The hills and farms around Isinlivi.


Looking over the new cabins at Llullu Llama.

Isinlivi is a small village perched high in the hills above the Rio Toachi. While there is road access, outside of the rough and dusty daily bus, there is little traffic as most people move around on foot on the network of trails connecting Isinlivi, the even smaller surrounding villages, and the farms in the area. We spent two days hiking through the mountains and farms around Isinlivi, and enjoying the wonderful views, food, and hospitality at Llullu Llama. The next day we hiked about 15 kilometres down to the river, and back up the other side through Itualo and Chinalo to the village of Chugchilan.


The trail from Isinlivi to Chugchilan.

After spending the night there, we hiked about 20 kilometres back down to the river, up the other side, and eventually to the top of the rim of the Quilotoa volcano at almost 4000 metres. The top of the volcano collapsed in an eruption about 800 years ago and the volcano filled with water. Locals claim the three kilometre wide lake has no bottom, while scientists say it is 250 metres deep.
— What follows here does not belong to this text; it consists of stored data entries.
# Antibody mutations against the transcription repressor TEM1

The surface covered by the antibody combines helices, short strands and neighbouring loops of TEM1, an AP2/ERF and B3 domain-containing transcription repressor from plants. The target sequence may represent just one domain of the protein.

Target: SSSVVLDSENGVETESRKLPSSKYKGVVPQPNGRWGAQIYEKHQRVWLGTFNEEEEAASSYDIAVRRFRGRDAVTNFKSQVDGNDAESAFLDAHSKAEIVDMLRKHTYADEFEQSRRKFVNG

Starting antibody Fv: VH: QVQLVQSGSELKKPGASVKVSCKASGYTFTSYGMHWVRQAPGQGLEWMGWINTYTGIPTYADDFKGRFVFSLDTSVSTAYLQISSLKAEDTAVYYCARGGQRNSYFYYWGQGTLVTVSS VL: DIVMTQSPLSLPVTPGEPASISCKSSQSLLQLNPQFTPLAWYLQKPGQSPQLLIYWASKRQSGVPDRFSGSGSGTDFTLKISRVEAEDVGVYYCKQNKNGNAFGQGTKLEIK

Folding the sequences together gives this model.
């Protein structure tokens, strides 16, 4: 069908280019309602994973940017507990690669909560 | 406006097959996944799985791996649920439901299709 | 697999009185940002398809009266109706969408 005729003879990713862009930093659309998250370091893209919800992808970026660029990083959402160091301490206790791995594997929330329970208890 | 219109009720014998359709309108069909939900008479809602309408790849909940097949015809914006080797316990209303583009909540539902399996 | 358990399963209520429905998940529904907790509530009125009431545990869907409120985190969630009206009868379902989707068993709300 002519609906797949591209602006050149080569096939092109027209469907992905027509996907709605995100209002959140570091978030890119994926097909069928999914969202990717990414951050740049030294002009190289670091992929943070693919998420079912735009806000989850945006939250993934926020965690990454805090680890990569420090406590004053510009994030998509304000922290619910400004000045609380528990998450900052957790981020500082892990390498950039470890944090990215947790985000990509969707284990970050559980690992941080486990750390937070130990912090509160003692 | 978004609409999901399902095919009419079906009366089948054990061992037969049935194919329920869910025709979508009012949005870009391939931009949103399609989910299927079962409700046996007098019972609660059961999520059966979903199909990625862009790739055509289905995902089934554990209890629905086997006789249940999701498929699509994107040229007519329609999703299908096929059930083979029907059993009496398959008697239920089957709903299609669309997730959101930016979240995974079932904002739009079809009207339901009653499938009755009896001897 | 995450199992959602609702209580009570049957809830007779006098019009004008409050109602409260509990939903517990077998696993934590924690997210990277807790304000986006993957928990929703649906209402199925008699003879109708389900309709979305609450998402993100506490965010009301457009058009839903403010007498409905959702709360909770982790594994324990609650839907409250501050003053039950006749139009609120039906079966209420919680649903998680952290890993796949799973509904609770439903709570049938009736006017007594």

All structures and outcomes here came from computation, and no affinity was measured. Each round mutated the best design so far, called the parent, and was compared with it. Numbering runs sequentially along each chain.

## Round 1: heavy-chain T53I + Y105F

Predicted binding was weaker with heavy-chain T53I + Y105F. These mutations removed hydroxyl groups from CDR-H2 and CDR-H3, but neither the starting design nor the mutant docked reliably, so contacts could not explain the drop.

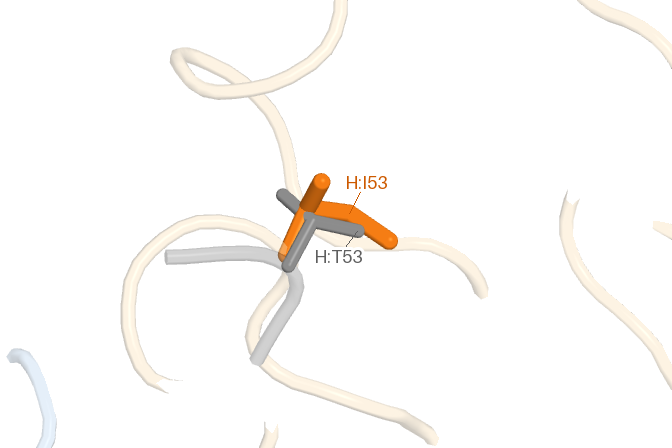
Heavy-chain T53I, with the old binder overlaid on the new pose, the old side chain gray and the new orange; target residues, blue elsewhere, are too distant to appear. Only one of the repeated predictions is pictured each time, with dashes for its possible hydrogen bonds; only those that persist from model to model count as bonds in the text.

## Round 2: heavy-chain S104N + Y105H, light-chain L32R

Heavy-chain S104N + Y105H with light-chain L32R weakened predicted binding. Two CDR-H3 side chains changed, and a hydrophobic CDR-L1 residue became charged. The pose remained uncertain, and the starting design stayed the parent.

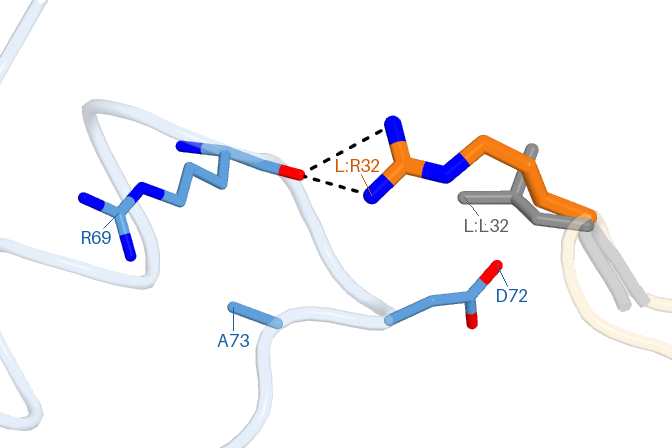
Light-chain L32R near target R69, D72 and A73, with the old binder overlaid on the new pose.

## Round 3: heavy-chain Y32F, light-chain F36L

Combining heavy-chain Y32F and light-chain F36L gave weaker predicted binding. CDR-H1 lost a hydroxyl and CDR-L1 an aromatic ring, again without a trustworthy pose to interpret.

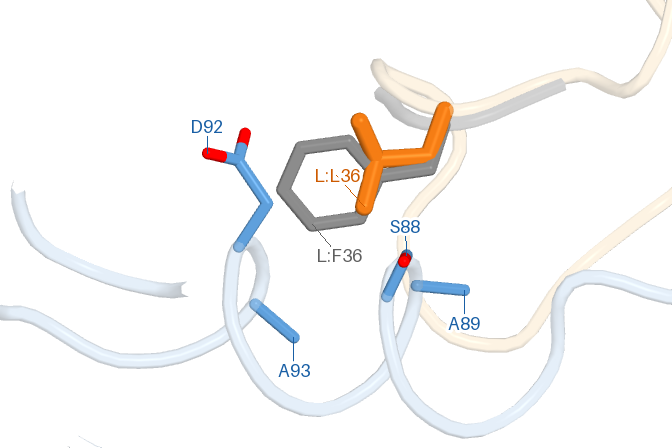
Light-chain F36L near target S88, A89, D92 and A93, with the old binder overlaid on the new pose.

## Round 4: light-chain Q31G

Regardless of the depth, the lake is a beautiful greenish blue and the views from the volcano rim are incredible.


Looking back across the valley at Chugchilan.

Laguna Quilotoa from the volcano rim.

After spending the night in Quilotoa we caught the bus back to Latacunga to continue our journey north to Quito. It was nice to get well off the beaten path and get some exercise on the Quilotoa Loop. The scenery, people and slow pace of life in the rural villages was very attractive and I couldn't resist asking about the price of land. At only $2000/hectare it's very tempting!